The City watchdog has imposed the largest ever fine on an individual to the man who allegedly mis-sold £475m of so-called ‘death bonds.’
The Financial Conduct Authority (FCA) has imposed a £75m fine on Stewart Ford, chief executive of the now defunct Keydata Investment Services, reports The Telegraph.
Keydata sold the bonds to some 37,000 customers between 2005 and its high-profile collapse in the summer of 2009, doing so on the impression that they were eligible for tax-free ISAs, which they were not.
Keydata was declared insolvent in June 2009 by the the Financial Services Authority (FSA), the pre-cursor to the FCA.

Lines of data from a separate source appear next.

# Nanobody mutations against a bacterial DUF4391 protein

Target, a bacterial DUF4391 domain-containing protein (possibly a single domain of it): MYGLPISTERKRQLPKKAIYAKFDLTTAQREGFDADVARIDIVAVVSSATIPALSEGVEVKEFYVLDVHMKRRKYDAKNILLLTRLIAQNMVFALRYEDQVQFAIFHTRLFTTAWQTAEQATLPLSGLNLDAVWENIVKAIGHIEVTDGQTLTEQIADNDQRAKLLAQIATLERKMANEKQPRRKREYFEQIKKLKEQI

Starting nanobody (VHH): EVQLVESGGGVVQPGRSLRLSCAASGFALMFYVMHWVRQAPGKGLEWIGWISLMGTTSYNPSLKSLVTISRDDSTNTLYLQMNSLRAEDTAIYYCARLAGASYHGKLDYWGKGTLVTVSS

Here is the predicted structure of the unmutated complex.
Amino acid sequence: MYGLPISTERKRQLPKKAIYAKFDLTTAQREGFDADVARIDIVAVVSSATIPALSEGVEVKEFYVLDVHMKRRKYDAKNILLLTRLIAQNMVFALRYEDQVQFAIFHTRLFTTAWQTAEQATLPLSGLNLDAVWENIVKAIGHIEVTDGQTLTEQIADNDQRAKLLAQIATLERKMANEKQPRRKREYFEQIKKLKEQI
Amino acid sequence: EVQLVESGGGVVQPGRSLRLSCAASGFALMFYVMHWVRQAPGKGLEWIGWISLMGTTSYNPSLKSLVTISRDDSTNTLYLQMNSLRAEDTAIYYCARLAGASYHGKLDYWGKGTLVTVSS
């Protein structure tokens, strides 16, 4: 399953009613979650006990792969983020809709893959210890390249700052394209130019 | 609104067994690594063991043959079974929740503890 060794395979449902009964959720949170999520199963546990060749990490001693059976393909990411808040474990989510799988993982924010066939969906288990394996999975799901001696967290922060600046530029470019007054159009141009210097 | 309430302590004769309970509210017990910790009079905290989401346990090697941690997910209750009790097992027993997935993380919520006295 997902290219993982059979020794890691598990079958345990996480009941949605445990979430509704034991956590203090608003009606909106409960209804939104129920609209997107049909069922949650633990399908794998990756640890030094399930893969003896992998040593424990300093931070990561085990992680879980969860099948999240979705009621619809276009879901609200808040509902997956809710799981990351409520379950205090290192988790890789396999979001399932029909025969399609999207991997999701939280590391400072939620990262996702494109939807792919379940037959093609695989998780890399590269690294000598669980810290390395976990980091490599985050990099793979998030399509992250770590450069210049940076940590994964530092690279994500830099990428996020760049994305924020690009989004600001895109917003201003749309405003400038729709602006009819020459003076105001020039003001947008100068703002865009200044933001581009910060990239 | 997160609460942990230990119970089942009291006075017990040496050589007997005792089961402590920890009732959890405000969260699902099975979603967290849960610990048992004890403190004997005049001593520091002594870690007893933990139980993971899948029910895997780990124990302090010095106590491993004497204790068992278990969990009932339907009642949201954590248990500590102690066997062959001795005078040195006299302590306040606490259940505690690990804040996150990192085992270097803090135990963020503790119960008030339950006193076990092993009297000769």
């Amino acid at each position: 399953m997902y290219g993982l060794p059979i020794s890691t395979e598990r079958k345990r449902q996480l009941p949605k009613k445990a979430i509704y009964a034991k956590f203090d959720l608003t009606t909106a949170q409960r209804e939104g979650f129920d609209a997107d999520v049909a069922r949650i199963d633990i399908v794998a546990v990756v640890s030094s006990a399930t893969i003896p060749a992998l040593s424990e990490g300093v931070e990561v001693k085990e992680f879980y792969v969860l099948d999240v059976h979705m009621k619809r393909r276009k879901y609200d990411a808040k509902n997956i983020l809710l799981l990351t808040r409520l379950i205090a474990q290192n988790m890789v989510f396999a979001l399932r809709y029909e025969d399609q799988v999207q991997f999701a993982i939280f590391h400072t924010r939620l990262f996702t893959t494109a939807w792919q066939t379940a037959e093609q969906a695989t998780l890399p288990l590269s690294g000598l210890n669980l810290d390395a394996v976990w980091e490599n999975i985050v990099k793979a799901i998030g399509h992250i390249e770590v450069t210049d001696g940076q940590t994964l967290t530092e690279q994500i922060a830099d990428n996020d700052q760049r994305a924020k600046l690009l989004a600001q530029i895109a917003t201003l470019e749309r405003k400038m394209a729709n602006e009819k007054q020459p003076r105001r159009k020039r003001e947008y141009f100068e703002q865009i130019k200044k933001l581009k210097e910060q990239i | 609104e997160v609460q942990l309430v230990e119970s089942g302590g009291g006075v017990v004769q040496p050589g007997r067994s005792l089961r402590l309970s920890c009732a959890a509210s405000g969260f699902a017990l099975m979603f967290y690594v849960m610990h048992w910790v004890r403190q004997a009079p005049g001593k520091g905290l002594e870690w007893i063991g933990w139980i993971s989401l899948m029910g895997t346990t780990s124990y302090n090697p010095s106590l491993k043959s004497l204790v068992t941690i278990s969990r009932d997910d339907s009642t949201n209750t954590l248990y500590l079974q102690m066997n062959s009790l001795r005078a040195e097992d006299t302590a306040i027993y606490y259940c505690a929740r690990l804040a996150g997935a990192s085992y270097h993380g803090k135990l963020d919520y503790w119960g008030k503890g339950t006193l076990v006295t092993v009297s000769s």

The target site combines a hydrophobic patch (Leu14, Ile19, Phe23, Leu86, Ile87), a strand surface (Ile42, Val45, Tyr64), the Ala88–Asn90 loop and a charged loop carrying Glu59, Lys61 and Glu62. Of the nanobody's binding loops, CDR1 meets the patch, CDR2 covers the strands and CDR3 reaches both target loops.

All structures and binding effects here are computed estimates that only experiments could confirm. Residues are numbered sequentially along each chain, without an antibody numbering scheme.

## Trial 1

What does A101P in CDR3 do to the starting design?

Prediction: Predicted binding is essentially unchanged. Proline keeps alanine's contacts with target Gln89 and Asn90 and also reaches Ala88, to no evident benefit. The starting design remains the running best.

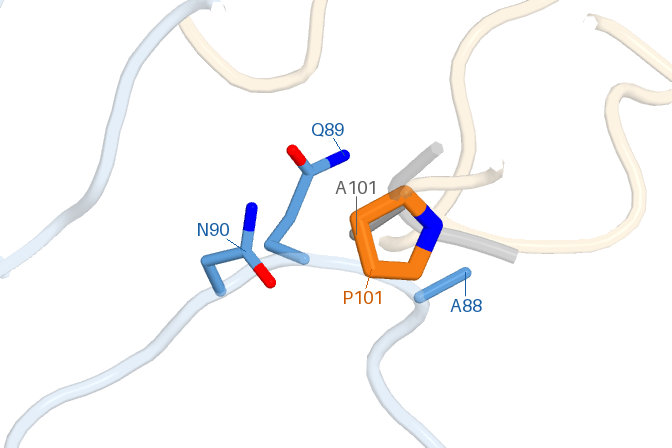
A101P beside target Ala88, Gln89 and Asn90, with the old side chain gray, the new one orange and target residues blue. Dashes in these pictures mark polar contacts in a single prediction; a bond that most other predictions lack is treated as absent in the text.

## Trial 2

Mr Ford, and lieutenants Mark Owen and Peter Johnson, have been fined a combined total of almost £80m for their part in the scandal, as well as be banned from any role in regulated financial services.
Mr Owen, the former sales director, and Mr Johnson, the former compliance officer, face fines of £4m and £200,000 respectively.
However each of the trio has referred their case to the Upper Tribunal, the final arbiter in cases involving the financial regulator, which will decide whether the decisions should be upheld.
The FCA accused the three men of promoting the bonds in a way that was “unclear, incorrect and misleading”
Mr Ford said that he will fight the FCA’s ruling, and claimed that he would file for £650m in damages from the regulator and auditor PricewaterhouseCoopers.
The fine Mr Ford is challenging dwarfs the previous record, of $9.6m (£6.2m), imposed on Dubai-based Rameshkumar Goenka for stock manipulation.
The former Keydata boss said that the regulator “knowingly exceeded its statutory authority in order to bring down the company”.
The products Keydata sold were underpinned by its investment in bonds issued by so-called “special purpose vehicles” SLS Capital and Lifemark. These in turn invested in life settlement policies.
Mr Owen agreed to fund income payments to investors from Keydata’s own resources, rather than from payments from SLS to the company. Mr Owen did this “although he was aware this would conceal the portfolio’s solvency problems,” the FCA claimed.
The regulator said that Mr Owen “recklessly relied on assurances from Mr Ford” that he would deal with the underperformance of the underlying products.
Keydata was declared insolvent after the discovery that the company could face a tax liability of £12m that it could not pay, as it products did not hold Isa status.
Mr Ford alleged that the FSA intervened “as a blatant attempt to prove it could be effective after its disastrous handling of bank regulation in the lead-up to the financial crisis”.
The FCA said that the three men “failed to act with integrity” and “deliberately misled” the regulator when questioned on the performance of their products.
More than £330m of the losses investors faced has since been returned to them by the Financial Services Compensation Scheme.